Though this may be true in certain circumstances, there are many ways to manage how AI models are built and optimized to reduce bias regarding social determinants of health (SDoH) such as race, socioeconomic status, gender, religion, disability, sexual orientation, and more.
Data bias occurs in various stages during the AI development and implementation process including:
Data collection: If data is not collected in a representative or unbiased manner, for example, predominantly from one particular racial or ethnic group, the model may be biased towards that demographic and may not perform as well for other demographics.
Data itself: Issues arise when data reflects societal biases or prejudices. Specifically, data on healthcare outcomes may be biased if it reflects inequality in access to healthcare for certain groups of people.

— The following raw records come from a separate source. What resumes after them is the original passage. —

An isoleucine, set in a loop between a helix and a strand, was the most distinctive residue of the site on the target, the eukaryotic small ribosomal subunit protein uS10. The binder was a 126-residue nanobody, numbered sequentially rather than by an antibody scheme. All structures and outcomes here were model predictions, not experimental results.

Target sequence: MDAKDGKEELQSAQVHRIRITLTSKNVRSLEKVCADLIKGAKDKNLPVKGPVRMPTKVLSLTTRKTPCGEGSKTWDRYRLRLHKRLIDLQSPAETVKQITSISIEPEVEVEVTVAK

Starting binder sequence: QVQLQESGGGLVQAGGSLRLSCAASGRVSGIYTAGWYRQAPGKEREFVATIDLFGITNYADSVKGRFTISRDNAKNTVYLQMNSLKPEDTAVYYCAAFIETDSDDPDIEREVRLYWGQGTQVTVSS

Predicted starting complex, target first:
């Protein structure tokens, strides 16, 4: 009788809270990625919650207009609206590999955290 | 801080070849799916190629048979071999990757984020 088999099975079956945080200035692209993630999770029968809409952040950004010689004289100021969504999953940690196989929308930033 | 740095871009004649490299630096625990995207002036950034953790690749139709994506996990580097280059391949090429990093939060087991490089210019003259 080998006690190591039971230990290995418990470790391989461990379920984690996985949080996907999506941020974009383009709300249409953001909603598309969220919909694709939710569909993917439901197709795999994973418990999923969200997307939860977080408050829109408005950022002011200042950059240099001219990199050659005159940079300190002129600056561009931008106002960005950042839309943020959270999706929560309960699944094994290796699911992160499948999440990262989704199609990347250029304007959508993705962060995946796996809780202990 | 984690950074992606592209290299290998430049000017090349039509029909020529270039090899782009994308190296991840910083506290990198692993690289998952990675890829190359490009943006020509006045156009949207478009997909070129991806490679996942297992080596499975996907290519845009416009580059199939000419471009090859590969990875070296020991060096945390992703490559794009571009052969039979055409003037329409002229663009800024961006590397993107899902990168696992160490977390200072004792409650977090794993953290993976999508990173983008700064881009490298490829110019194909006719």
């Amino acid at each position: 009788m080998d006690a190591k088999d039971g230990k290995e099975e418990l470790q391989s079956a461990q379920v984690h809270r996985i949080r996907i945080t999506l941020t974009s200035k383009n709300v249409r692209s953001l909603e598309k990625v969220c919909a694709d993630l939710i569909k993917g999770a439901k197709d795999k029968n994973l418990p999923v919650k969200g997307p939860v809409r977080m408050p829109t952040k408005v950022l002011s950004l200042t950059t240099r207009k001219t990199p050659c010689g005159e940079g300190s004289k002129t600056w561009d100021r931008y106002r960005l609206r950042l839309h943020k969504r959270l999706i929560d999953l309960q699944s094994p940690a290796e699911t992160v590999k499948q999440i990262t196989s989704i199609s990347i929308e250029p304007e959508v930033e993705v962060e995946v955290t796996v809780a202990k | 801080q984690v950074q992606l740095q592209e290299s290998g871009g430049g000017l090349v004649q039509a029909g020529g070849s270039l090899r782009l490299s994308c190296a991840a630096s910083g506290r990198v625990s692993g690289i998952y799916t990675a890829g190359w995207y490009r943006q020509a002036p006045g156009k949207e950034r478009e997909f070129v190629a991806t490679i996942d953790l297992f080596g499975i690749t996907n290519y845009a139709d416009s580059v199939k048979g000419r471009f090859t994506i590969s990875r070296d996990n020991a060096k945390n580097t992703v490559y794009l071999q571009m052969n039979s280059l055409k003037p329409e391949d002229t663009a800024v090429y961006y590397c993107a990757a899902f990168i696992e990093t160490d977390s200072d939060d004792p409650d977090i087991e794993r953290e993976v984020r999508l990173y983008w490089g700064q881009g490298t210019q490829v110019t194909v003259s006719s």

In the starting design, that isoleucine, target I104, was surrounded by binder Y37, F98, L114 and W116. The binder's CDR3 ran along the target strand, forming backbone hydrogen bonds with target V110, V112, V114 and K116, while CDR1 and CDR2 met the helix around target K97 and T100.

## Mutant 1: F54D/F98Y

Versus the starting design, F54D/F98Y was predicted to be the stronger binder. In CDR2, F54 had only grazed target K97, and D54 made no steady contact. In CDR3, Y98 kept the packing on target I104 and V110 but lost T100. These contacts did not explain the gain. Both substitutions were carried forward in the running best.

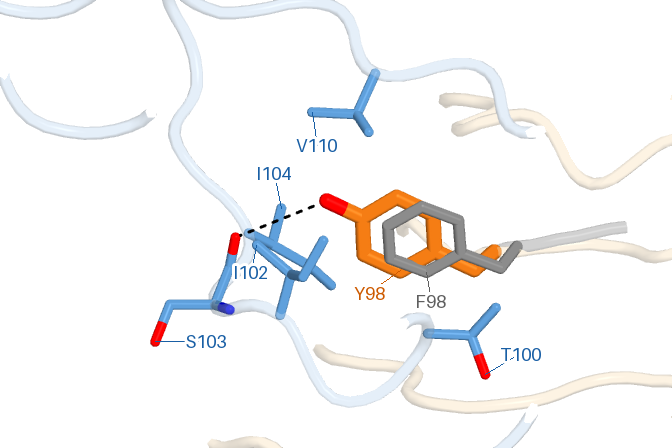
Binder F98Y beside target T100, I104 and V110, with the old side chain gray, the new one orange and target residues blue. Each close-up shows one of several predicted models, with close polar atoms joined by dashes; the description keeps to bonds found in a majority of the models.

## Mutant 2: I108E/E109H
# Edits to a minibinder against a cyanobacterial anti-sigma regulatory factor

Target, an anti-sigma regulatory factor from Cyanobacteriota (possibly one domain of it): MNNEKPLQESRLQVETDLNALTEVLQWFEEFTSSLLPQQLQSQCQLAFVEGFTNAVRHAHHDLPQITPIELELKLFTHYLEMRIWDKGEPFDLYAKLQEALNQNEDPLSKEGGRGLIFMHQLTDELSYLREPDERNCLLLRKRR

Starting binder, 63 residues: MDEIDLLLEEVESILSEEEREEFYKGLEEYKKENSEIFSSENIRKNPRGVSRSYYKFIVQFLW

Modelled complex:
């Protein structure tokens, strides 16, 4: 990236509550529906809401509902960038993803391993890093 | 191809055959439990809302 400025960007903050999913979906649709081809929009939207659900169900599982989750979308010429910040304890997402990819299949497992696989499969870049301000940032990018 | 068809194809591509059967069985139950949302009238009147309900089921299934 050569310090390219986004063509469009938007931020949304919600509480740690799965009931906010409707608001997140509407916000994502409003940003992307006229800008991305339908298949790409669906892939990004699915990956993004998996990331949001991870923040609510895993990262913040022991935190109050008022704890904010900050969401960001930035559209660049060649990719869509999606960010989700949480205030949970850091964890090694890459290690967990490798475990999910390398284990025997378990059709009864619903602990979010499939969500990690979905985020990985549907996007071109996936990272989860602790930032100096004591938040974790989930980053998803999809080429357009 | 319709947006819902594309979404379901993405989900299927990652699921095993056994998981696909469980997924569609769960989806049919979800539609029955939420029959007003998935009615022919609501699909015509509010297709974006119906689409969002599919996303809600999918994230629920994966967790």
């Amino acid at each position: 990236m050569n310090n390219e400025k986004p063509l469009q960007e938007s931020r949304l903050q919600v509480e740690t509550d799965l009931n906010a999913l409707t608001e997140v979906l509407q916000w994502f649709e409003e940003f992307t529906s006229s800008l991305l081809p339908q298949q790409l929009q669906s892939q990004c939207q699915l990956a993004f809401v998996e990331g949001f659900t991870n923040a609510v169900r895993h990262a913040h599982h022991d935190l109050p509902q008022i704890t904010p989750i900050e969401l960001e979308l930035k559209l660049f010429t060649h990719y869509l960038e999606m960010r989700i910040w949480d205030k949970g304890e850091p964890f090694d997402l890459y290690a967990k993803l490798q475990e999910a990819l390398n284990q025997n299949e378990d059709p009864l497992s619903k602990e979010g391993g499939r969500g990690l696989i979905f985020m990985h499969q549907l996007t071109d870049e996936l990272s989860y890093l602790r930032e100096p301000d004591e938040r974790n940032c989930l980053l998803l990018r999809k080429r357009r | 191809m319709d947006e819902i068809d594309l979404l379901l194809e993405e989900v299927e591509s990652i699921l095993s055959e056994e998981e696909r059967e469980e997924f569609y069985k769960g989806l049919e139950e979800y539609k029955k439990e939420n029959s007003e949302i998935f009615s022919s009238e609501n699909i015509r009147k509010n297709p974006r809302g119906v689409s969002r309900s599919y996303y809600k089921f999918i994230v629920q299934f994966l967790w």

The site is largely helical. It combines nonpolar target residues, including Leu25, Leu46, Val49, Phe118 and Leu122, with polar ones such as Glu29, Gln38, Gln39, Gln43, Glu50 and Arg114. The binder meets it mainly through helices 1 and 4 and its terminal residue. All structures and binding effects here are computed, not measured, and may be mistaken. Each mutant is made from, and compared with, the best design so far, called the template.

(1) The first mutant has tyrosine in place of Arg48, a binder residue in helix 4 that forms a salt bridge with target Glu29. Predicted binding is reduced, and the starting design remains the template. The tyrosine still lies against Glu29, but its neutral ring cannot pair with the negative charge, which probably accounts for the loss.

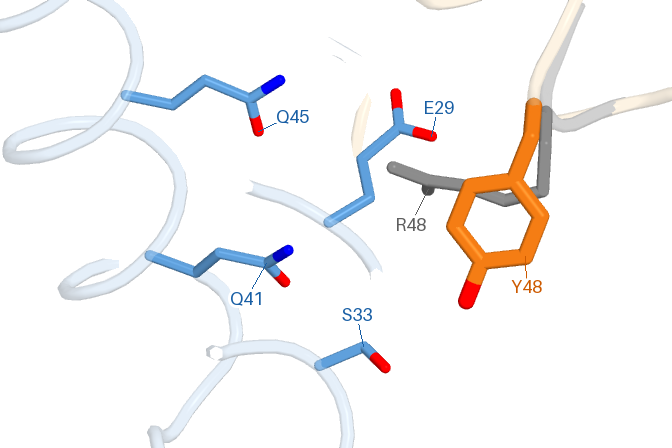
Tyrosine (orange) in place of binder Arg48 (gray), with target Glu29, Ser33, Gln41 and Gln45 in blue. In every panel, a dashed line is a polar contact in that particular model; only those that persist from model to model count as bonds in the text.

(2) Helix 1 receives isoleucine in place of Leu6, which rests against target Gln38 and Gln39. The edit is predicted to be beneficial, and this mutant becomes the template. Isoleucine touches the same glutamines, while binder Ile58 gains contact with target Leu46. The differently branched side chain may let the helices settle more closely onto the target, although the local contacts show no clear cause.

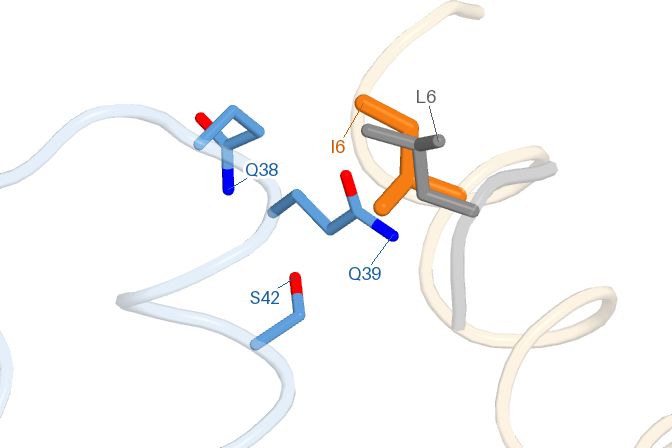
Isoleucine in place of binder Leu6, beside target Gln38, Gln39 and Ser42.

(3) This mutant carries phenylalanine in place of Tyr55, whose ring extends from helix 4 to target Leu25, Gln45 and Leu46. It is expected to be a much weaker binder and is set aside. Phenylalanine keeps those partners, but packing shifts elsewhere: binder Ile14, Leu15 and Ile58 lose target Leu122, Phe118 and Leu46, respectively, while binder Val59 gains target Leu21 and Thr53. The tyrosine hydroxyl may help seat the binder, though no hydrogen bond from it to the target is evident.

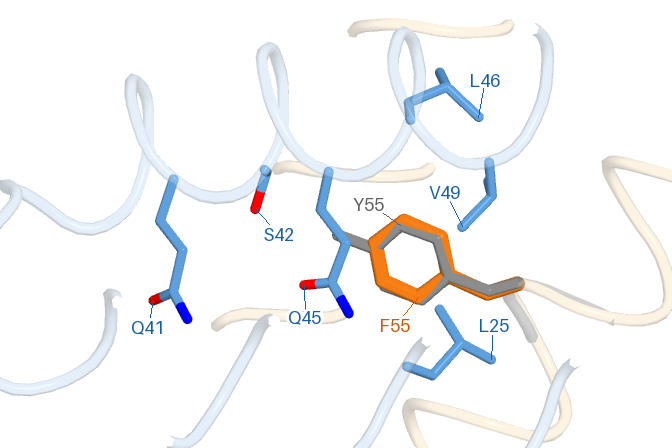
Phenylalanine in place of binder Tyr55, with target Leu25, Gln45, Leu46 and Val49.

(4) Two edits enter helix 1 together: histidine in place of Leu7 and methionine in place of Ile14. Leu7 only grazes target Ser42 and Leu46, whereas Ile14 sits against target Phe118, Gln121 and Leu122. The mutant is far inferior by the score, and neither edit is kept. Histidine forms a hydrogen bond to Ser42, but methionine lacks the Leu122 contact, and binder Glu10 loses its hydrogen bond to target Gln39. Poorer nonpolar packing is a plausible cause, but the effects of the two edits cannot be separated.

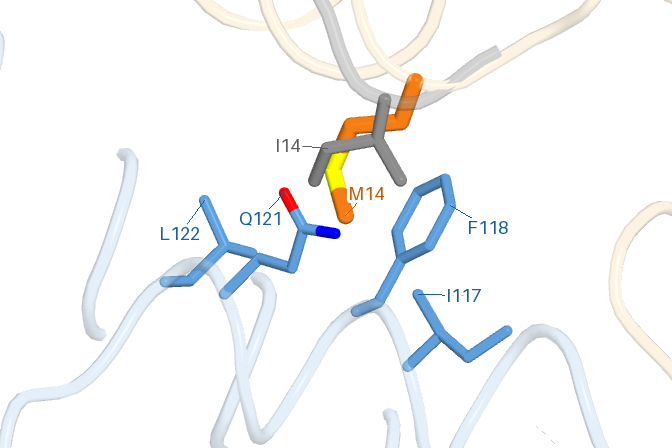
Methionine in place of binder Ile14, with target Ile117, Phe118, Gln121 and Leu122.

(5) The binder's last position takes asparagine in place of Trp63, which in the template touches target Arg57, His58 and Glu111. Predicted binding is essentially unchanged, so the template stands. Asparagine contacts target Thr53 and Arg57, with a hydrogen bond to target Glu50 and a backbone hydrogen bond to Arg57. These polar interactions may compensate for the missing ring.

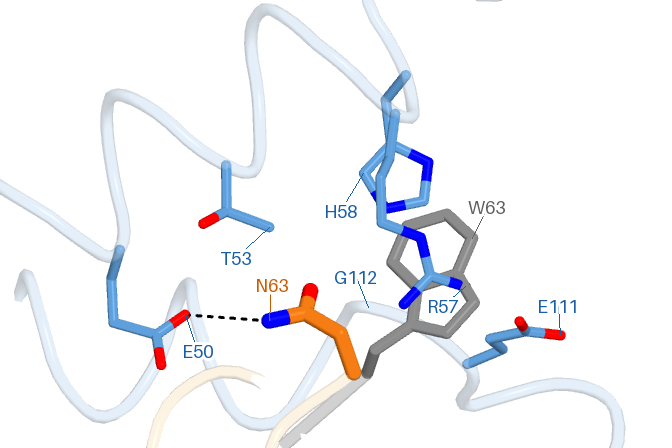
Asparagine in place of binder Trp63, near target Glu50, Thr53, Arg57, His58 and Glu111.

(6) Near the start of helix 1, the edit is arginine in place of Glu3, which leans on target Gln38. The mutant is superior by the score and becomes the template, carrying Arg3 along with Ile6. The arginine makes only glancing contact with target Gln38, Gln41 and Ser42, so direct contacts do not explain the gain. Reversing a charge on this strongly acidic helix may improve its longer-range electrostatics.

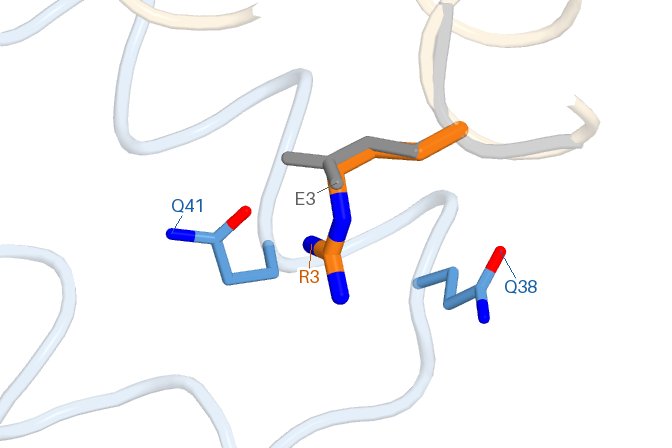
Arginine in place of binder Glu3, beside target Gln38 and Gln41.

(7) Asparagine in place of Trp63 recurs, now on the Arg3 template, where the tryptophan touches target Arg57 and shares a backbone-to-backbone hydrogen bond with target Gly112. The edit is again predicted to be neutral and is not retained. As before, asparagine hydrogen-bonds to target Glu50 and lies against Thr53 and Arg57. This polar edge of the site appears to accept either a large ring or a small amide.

Algorithms: Algorithms used to analyze the data can also create data bias. Algorithms may not be effective if they are not designed to minimize bias or are not tested for fairness.
Pre-existing biases: If trained on data that reflects societal biases, AI systems may perpetuate these pre-existing biases. An example of this might be if the system is trained on data that reflects gender stereotypes, it may produce biased results when making predictions or recommendations.
Transparency and explainability of AI algorithms are essential for eliminating bias as value-based care becomes more widely adopted. AI has the potential to revolutionize value-based care, but if algorithms are wrong or biased, the issues that value-based care is trying to solve could become worse.
In addition, explainable algorithms are imperative for building trust between healthcare organizations and patients. We can increase confidence in the accuracy and fairness of AI algorithms by providing clear explanations of how they make decisions.
By providing clear explanations of the reasoning behind recommendations or predictions, we can gain a better understanding of the potential risks and benefits of different treatments and interventions.
Diagnostic Robotics is dedicated to eliminating the disparities in health outcomes in underrepresented groups. We mitigate bias in our AI models using systematic QA.
We have developed processes and procedures to ensure that the data we are analyzing is representative of our entire member population and includes people of various genders, ages, racial backgrounds, and socio-economic statuses. Our team dedicates time to ensure they are not using data that reflects pre-existing bias toward particular groups.
We also continuously monitor whether our models are becoming more or less biased over time by keeping them fresh and ensuring that they address many unique health pathways, lifestyles, and external factors like seasonal changes.
In conclusion, it is crucial to recognize that AI systems can sometimes be biased in their processing and interpretation of data but when developed and managed adequately, they can be a trusted resource for identifying inequities across healthcare and leveraging large datasets to produce better health outcomes and advance health equity.